◆ WORK TO COMPLETE ◆
Check each line below for the word "ring", then please report how many lines have it and nothing more.

◆ STORED DATA ◆
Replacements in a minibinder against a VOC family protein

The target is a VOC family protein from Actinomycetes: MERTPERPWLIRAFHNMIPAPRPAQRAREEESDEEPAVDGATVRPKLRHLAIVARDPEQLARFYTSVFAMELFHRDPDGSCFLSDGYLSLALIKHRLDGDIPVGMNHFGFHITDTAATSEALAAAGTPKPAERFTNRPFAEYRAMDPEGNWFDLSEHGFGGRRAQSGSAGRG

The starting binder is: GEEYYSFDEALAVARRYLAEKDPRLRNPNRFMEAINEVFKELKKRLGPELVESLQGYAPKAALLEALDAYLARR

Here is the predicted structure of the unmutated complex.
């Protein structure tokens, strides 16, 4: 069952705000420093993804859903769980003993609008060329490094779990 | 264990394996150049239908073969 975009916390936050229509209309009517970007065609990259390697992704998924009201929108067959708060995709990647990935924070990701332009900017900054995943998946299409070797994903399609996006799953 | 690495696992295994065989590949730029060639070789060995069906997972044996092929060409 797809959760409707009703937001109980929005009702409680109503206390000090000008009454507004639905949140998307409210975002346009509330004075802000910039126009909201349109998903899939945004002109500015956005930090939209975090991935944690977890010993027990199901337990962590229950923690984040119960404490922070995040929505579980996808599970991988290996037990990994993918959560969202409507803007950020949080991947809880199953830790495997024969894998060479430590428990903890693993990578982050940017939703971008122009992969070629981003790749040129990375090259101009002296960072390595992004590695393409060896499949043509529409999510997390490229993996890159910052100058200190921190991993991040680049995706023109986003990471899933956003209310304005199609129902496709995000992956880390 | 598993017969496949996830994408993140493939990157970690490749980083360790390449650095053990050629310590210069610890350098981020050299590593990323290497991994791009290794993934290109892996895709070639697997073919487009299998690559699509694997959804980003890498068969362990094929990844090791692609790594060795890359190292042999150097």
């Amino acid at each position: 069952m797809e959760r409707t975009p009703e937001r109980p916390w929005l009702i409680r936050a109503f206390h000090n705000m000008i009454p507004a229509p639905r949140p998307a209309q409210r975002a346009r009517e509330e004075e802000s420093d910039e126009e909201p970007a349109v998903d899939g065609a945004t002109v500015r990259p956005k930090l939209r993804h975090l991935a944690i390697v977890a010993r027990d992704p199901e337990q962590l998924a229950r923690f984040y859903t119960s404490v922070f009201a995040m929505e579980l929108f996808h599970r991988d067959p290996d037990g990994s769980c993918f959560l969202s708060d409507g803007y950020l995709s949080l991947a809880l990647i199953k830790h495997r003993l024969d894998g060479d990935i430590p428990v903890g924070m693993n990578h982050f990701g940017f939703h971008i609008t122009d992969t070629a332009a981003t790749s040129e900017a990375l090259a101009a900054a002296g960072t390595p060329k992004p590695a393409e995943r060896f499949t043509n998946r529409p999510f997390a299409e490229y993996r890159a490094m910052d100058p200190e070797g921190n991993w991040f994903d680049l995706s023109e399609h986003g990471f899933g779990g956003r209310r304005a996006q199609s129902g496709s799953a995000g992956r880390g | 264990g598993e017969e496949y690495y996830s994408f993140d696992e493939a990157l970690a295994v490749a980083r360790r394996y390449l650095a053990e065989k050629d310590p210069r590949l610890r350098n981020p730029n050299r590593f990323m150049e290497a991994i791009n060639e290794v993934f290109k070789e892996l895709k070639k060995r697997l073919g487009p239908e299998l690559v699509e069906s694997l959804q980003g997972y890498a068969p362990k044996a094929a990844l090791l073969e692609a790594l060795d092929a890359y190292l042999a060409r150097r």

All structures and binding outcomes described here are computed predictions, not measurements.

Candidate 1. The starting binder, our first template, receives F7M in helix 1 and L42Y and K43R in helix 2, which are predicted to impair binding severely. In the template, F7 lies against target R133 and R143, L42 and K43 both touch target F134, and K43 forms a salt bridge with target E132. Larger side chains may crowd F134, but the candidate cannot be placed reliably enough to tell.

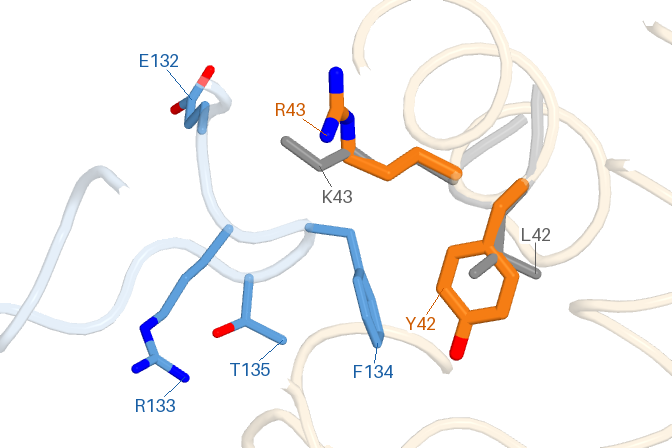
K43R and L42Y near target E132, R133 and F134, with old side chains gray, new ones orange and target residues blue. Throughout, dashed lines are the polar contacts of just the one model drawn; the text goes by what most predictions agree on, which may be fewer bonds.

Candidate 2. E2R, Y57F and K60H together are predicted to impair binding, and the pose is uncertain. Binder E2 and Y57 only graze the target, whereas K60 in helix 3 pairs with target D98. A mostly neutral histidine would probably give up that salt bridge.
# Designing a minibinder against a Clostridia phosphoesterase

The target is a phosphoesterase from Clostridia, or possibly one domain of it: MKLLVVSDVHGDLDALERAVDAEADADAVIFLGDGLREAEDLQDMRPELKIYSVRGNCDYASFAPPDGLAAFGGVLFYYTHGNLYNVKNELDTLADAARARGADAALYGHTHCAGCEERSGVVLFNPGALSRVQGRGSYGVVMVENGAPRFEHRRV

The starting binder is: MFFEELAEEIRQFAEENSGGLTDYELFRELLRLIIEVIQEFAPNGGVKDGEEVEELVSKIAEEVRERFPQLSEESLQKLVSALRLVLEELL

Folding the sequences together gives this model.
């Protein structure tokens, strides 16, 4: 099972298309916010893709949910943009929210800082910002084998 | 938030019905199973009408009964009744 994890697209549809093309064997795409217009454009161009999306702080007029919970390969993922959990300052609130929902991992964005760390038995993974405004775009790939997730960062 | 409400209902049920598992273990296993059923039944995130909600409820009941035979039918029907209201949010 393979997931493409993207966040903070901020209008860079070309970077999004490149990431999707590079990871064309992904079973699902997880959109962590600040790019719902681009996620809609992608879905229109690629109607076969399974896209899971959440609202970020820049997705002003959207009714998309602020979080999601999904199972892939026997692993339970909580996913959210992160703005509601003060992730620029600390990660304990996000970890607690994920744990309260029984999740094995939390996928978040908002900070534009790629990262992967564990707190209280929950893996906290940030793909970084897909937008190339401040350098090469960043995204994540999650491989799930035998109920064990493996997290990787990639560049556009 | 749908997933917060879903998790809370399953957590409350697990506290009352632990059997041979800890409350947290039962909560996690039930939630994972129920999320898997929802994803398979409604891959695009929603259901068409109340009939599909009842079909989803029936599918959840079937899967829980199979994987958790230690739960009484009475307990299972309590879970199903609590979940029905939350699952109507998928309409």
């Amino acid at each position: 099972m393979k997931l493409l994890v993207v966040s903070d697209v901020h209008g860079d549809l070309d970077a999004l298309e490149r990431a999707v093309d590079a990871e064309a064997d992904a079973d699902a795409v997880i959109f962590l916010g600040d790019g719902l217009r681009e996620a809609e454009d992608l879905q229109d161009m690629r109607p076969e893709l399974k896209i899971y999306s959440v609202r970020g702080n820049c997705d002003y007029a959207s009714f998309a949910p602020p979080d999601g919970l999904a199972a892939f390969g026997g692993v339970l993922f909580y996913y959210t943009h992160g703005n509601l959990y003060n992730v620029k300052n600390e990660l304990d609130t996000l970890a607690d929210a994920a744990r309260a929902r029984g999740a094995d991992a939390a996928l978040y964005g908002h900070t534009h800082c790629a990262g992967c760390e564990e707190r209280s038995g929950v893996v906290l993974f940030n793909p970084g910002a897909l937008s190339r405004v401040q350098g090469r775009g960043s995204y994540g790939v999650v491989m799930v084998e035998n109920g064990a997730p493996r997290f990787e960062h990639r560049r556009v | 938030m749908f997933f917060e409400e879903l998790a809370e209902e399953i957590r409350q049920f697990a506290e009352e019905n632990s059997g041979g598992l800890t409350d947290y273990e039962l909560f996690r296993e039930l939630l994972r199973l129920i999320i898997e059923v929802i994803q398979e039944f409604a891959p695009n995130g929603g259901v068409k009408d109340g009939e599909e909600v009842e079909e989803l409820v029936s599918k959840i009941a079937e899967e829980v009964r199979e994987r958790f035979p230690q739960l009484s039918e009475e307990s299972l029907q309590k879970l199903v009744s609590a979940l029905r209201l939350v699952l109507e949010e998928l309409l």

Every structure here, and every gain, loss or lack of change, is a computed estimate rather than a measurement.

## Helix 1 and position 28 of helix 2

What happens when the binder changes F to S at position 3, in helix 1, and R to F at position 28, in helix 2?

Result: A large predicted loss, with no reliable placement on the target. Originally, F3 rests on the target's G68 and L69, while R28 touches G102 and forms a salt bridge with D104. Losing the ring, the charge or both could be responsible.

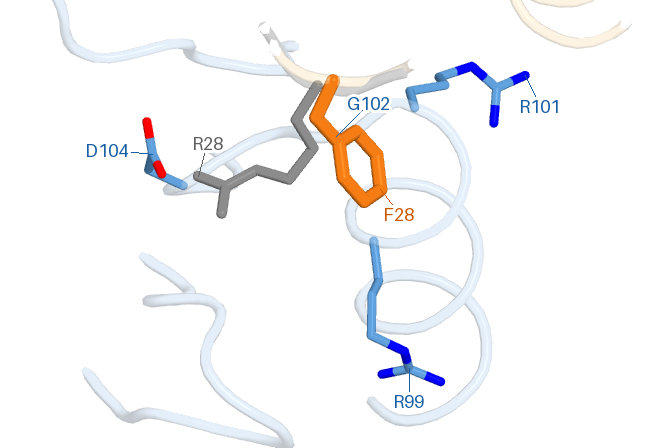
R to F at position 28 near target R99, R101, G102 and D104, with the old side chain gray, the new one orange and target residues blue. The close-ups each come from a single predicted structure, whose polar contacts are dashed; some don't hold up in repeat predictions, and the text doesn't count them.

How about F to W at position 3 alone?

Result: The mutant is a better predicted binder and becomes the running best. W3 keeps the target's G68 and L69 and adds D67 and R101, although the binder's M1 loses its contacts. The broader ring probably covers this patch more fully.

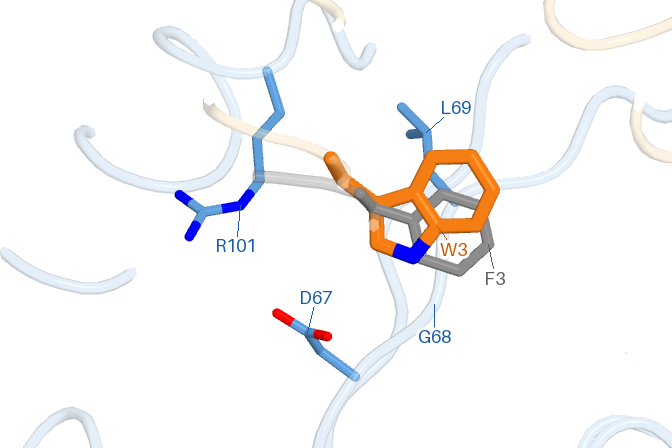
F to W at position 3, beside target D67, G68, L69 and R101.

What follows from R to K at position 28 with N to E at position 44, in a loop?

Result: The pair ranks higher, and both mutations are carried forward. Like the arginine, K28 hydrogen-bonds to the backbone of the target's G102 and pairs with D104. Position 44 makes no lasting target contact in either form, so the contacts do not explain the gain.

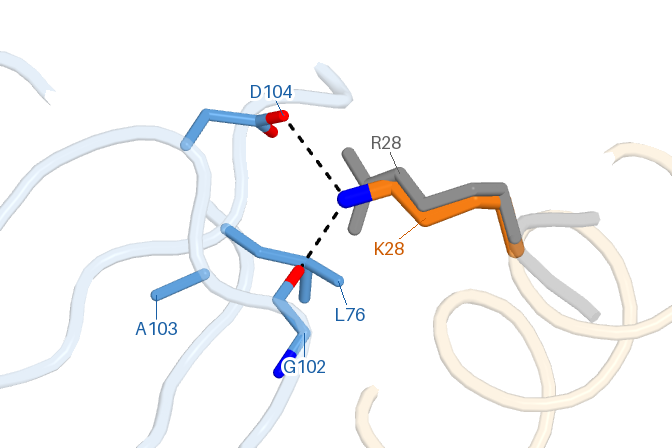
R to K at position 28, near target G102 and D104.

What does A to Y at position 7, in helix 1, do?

◆ RESULT OF THIS EXERCISE ◆
2